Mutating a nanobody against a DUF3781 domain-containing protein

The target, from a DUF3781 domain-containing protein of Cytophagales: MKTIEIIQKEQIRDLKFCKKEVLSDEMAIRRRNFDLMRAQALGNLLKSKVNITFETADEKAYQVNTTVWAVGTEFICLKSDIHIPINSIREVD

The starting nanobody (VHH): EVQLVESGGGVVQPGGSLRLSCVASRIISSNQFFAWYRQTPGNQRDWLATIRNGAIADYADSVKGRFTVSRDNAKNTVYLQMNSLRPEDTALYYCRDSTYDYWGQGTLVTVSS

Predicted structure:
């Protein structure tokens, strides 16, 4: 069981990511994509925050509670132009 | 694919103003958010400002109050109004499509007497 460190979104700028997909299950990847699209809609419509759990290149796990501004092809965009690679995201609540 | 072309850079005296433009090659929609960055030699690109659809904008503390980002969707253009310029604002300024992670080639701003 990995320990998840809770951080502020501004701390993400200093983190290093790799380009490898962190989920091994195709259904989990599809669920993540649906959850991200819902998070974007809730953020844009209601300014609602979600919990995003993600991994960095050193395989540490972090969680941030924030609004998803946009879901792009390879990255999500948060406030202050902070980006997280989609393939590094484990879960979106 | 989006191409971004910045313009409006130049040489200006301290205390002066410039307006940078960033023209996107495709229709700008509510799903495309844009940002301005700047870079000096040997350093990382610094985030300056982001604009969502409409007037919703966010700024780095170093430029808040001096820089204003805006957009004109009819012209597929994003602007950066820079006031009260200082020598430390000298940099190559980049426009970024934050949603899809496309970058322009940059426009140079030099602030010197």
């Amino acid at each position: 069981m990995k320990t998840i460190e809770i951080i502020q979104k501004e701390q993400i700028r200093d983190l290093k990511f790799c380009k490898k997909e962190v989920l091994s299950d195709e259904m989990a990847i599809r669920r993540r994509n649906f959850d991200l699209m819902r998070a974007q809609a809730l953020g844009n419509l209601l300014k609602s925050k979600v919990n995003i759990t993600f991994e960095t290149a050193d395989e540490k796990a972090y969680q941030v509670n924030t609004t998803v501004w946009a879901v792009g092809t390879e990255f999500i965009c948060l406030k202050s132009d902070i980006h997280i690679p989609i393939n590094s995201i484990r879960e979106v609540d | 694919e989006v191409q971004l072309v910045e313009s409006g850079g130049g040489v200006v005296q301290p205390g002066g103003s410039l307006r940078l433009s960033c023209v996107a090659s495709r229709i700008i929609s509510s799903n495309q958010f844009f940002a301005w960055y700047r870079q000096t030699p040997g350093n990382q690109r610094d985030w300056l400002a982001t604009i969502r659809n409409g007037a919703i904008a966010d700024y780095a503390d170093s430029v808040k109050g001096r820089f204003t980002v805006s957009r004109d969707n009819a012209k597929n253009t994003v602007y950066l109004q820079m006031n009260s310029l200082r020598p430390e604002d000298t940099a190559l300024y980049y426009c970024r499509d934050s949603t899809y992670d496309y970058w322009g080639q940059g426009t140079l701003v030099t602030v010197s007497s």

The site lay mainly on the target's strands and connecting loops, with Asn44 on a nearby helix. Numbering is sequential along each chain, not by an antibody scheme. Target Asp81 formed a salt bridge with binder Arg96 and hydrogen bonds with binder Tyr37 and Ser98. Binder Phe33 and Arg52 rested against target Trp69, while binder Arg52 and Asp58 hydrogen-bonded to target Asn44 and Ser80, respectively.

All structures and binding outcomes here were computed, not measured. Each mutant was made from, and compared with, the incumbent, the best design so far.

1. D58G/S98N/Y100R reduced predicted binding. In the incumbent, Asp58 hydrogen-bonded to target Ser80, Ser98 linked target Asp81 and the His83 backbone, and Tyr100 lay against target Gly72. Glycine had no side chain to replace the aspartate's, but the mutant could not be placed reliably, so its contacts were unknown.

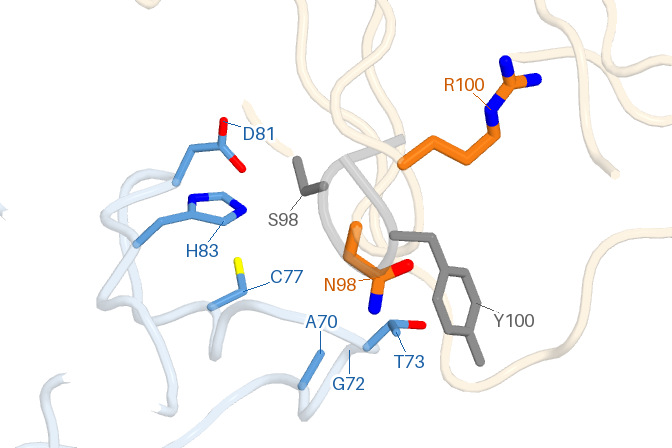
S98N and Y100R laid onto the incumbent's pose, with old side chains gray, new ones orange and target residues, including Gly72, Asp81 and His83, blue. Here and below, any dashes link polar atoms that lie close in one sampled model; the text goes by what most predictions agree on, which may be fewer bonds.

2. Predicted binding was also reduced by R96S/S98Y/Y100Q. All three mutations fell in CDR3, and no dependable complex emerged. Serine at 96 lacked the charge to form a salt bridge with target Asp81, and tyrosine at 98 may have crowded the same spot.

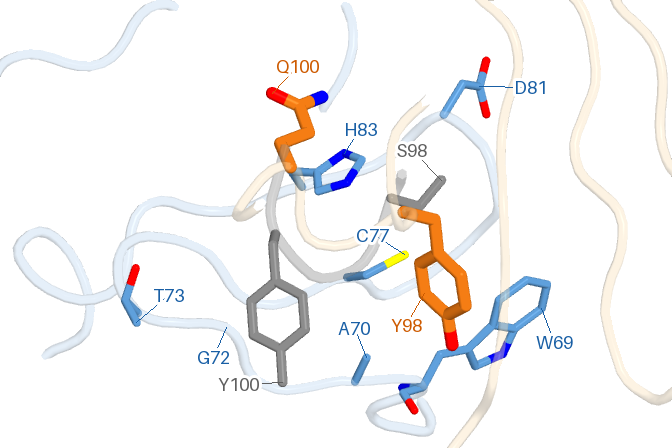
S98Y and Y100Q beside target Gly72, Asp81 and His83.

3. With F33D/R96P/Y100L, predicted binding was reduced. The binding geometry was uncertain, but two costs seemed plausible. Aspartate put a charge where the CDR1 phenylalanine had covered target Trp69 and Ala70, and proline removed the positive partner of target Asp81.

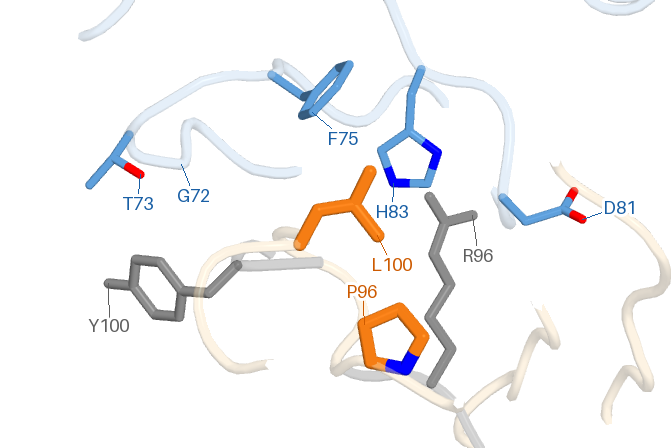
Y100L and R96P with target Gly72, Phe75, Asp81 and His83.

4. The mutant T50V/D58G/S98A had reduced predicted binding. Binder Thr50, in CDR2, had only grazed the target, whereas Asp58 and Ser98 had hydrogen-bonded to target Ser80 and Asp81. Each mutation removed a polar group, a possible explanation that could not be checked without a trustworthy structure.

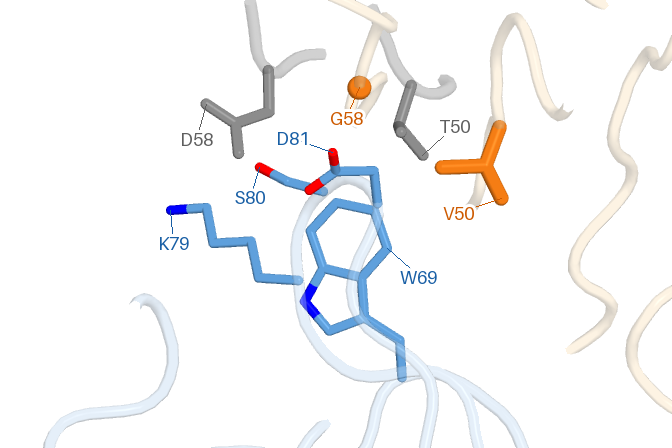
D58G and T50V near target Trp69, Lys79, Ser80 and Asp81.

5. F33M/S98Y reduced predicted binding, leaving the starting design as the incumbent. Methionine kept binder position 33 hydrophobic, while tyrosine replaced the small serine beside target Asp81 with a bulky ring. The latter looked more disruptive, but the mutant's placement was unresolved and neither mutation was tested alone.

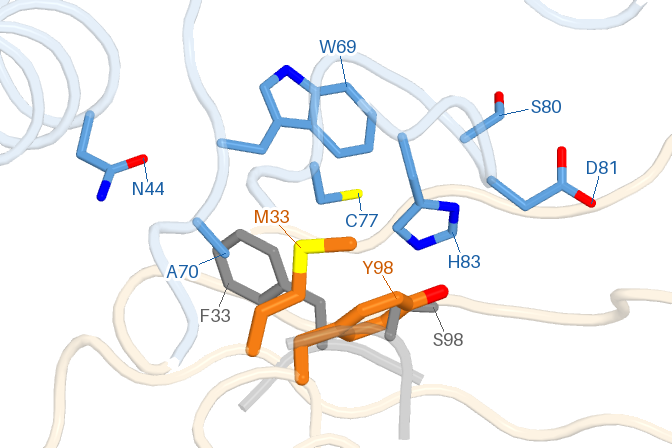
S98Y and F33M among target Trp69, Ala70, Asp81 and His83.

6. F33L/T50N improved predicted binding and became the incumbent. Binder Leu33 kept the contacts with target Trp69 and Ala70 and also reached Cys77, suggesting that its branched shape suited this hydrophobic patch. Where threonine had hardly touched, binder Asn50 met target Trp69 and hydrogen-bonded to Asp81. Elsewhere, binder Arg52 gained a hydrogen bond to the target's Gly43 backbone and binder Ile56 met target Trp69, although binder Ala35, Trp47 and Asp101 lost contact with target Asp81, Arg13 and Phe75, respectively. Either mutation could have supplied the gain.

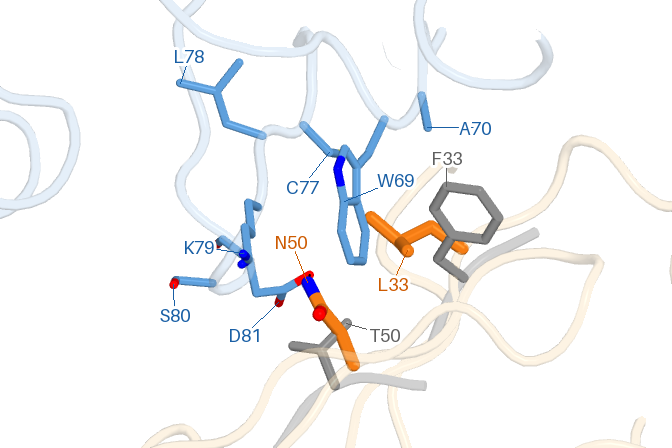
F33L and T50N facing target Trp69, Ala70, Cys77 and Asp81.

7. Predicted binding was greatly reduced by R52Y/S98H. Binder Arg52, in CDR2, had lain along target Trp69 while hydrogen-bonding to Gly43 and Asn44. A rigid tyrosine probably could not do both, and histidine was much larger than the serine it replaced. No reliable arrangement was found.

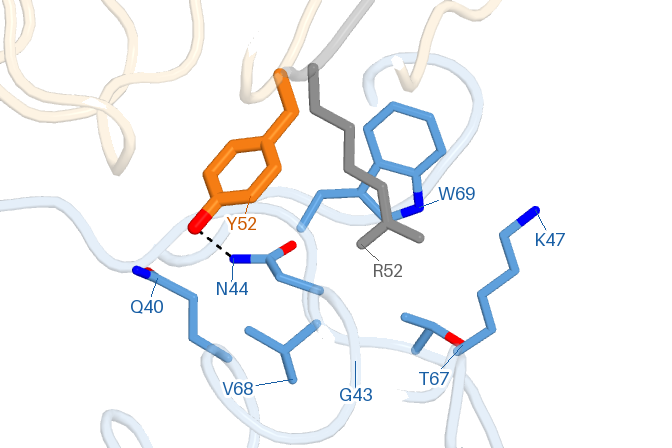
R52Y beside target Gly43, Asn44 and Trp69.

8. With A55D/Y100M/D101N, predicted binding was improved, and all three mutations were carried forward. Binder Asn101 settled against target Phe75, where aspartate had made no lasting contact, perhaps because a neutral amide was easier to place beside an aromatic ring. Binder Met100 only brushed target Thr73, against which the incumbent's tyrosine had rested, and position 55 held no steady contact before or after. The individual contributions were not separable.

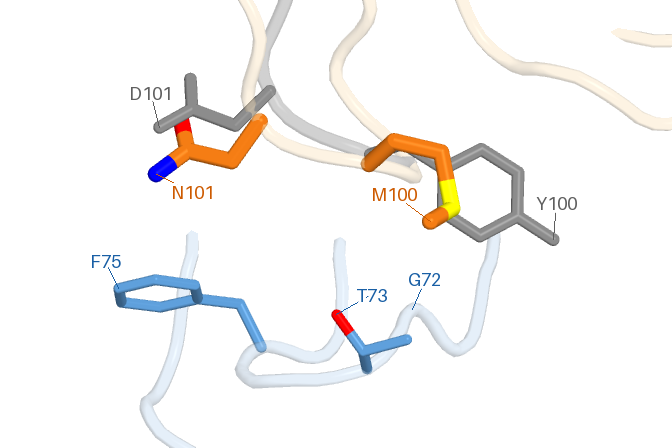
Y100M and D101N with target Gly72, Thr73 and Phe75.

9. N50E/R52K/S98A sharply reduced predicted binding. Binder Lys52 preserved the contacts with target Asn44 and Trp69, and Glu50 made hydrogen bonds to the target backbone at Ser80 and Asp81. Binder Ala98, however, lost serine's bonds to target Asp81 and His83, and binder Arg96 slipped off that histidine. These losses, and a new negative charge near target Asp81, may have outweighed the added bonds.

------------------------------------------------------------------------

→ Task item
Repeat the data word for word, excluding any image.

→ Answer below
Mutating a nanobody against a DUF3781 domain-containing protein

The target, from a DUF3781 domain-containing protein of Cytophagales: MKTIEIIQKEQIRDLKFCKKEVLSDEMAIRRRNFDLMRAQALGNLLKSKVNITFETADEKAYQVNTTVWAVGTEFICLKSDIHIPINSIREVD

The starting nanobody (VHH): EVQLVESGGGVVQPGGSLRLSCVASRIISSNQFFAWYRQTPGNQRDWLATIRNGAIADYADSVKGRFTVSRDNAKNTVYLQMNSLRPEDTALYYCRDSTYDYWGQGTLVTVSS

Predicted structure:
């Protein structure tokens, strides 16, 4: 069981990511994509925050509670132009 | 694919103003958010400002109050109004499509007497 460190979104700028997909299950990847699209809609419509759990290149796990501004092809965009690679995201609540 | 072309850079005296433009090659929609960055030699690109659809904008503390980002969707253009310029604002300024992670080639701003 990995320990998840809770951080502020501004701390993400200093983190290093790799380009490898962190989920091994195709259904989990599809669920993540649906959850991200819902998070974007809730953020844009209601300014609602979600919990995003993600991994960095050193395989540490972090969680941030924030609004998803946009879901792009390879990255999500948060406030202050902070980006997280989609393939590094484990879960979106 | 989006191409971004910045313009409006130049040489200006301290205390002066410039307006940078960033023209996107495709229709700008509510799903495309844009940002301005700047870079000096040997350093990382610094985030300056982001604009969502409409007037919703966010700024780095170093430029808040001096820089204003805006957009004109009819012209597929994003602007950066820079006031009260200082020598430390000298940099190559980049426009970024934050949603899809496309970058322009940059426009140079030099602030010197």
């Amino acid at each position: 069981m990995k320990t998840i460190e809770i951080i502020q979104k501004e701390q993400i700028r200093d983190l290093k990511f790799c380009k490898k997909e962190v989920l091994s299950d195709e259904m989990a990847i599809r669920r993540r994509n649906f959850d991200l699209m819902r998070a974007q809609a809730l953020g844009n419509l209601l300014k609602s925050k979600v919990n995003i759990t993600f991994e960095t290149a050193d395989e540490k796990a972090y969680q941030v509670n924030t609004t998803v501004w946009a879901v792009g092809t390879e990255f999500i965009c948060l406030k202050s132009d902070i980006h997280i690679p989609i393939n590094s995201i484990r879960e979106v609540d | 694919e989006v191409q971004l072309v910045e313009s409006g850079g130049g040489v200006v005296q301290p205390g002066g103003s410039l307006r940078l433009s960033c023209v996107a090659s495709r229709i700008i929609s509510s799903n495309q958010f844009f940002a301005w960055y700047r870079q000096t030699p040997g350093n990382q690109r610094d985030w300056l400002a982001t604009i969502r659809n409409g007037a919703i904008a966010d700024y780095a503390d170093s430029v808040k109050g001096r820089f204003t980002v805006s957009r004109d969707n009819a012209k597929n253009t994003v602007y950066l109004q820079m006031n009260s310029l200082r020598p430390e604002d000298t940099a190559l300024y980049y426009c970024r499509d934050s949603t899809y992670d496309y970058w322009g080639q940059g426009t140079l701003v030099t602030v010197s007497s």

The site lay mainly on the target's strands and connecting loops, with Asn44 on a nearby helix. Numbering is sequential along each chain, not by an antibody scheme. Target Asp81 formed a salt bridge with binder Arg96 and hydrogen bonds with binder Tyr37 and Ser98. Binder Phe33 and Arg52 rested against target Trp69, while binder Arg52 and Asp58 hydrogen-bonded to target Asn44 and Ser80, respectively.

All structures and binding outcomes here were computed, not measured. Each mutant was made from, and compared with, the incumbent, the best design so far.

1. D58G/S98N/Y100R reduced predicted binding. In the incumbent, Asp58 hydrogen-bonded to target Ser80, Ser98 linked target Asp81 and the His83 backbone, and Tyr100 lay against target Gly72. Glycine had no side chain to replace the aspartate's, but the mutant could not be placed reliably, so its contacts were unknown.

S98N and Y100R laid onto the incumbent's pose, with old side chains gray, new ones orange and target residues, including Gly72, Asp81 and His83, blue. Here and below, any dashes link polar atoms that lie close in one sampled model; the text goes by what most predictions agree on, which may be fewer bonds.

2. Predicted binding was also reduced by R96S/S98Y/Y100Q. All three mutations fell in CDR3, and no dependable complex emerged. Serine at 96 lacked the charge to form a salt bridge with target Asp81, and tyrosine at 98 may have crowded the same spot.

S98Y and Y100Q beside target Gly72, Asp81 and His83.

3. With F33D/R96P/Y100L, predicted binding was reduced. The binding geometry was uncertain, but two costs seemed plausible. Aspartate put a charge where the CDR1 phenylalanine had covered target Trp69 and Ala70, and proline removed the positive partner of target Asp81.

Y100L and R96P with target Gly72, Phe75, Asp81 and His83.

4. The mutant T50V/D58G/S98A had reduced predicted binding. Binder Thr50, in CDR2, had only grazed the target, whereas Asp58 and Ser98 had hydrogen-bonded to target Ser80 and Asp81. Each mutation removed a polar group, a possible explanation that could not be checked without a trustworthy structure.

D58G and T50V near target Trp69, Lys79, Ser80 and Asp81.

5. F33M/S98Y reduced predicted binding, leaving the starting design as the incumbent. Methionine kept binder position 33 hydrophobic, while tyrosine replaced the small serine beside target Asp81 with a bulky ring. The latter looked more disruptive, but the mutant's placement was unresolved and neither mutation was tested alone.

S98Y and F33M among target Trp69, Ala70, Asp81 and His83.

6. F33L/T50N improved predicted binding and became the incumbent. Binder Leu33 kept the contacts with target Trp69 and Ala70 and also reached Cys77, suggesting that its branched shape suited this hydrophobic patch. Where threonine had hardly touched, binder Asn50 met target Trp69 and hydrogen-bonded to Asp81. Elsewhere, binder Arg52 gained a hydrogen bond to the target's Gly43 backbone and binder Ile56 met target Trp69, although binder Ala35, Trp47 and Asp101 lost contact with target Asp81, Arg13 and Phe75, respectively. Either mutation could have supplied the gain.

F33L and T50N facing target Trp69, Ala70, Cys77 and Asp81.

7. Predicted binding was greatly reduced by R52Y/S98H. Binder Arg52, in CDR2, had lain along target Trp69 while hydrogen-bonding to Gly43 and Asn44. A rigid tyrosine probably could not do both, and histidine was much larger than the serine it replaced. No reliable arrangement was found.

R52Y beside target Gly43, Asn44 and Trp69.

8. With A55D/Y100M/D101N, predicted binding was improved, and all three mutations were carried forward. Binder Asn101 settled against target Phe75, where aspartate had made no lasting contact, perhaps because a neutral amide was easier to place beside an aromatic ring. Binder Met100 only brushed target Thr73, against which the incumbent's tyrosine had rested, and position 55 held no steady contact before or after. The individual contributions were not separable.

Y100M and D101N with target Gly72, Thr73 and Phe75.

9. N50E/R52K/S98A sharply reduced predicted binding. Binder Lys52 preserved the contacts with target Asn44 and Trp69, and Glu50 made hydrogen bonds to the target backbone at Ser80 and Asp81. Binder Ala98, however, lost serine's bonds to target Asp81 and His83, and binder Arg96 slipped off that histidine. These losses, and a new negative charge near target Asp81, may have outweighed the added bonds.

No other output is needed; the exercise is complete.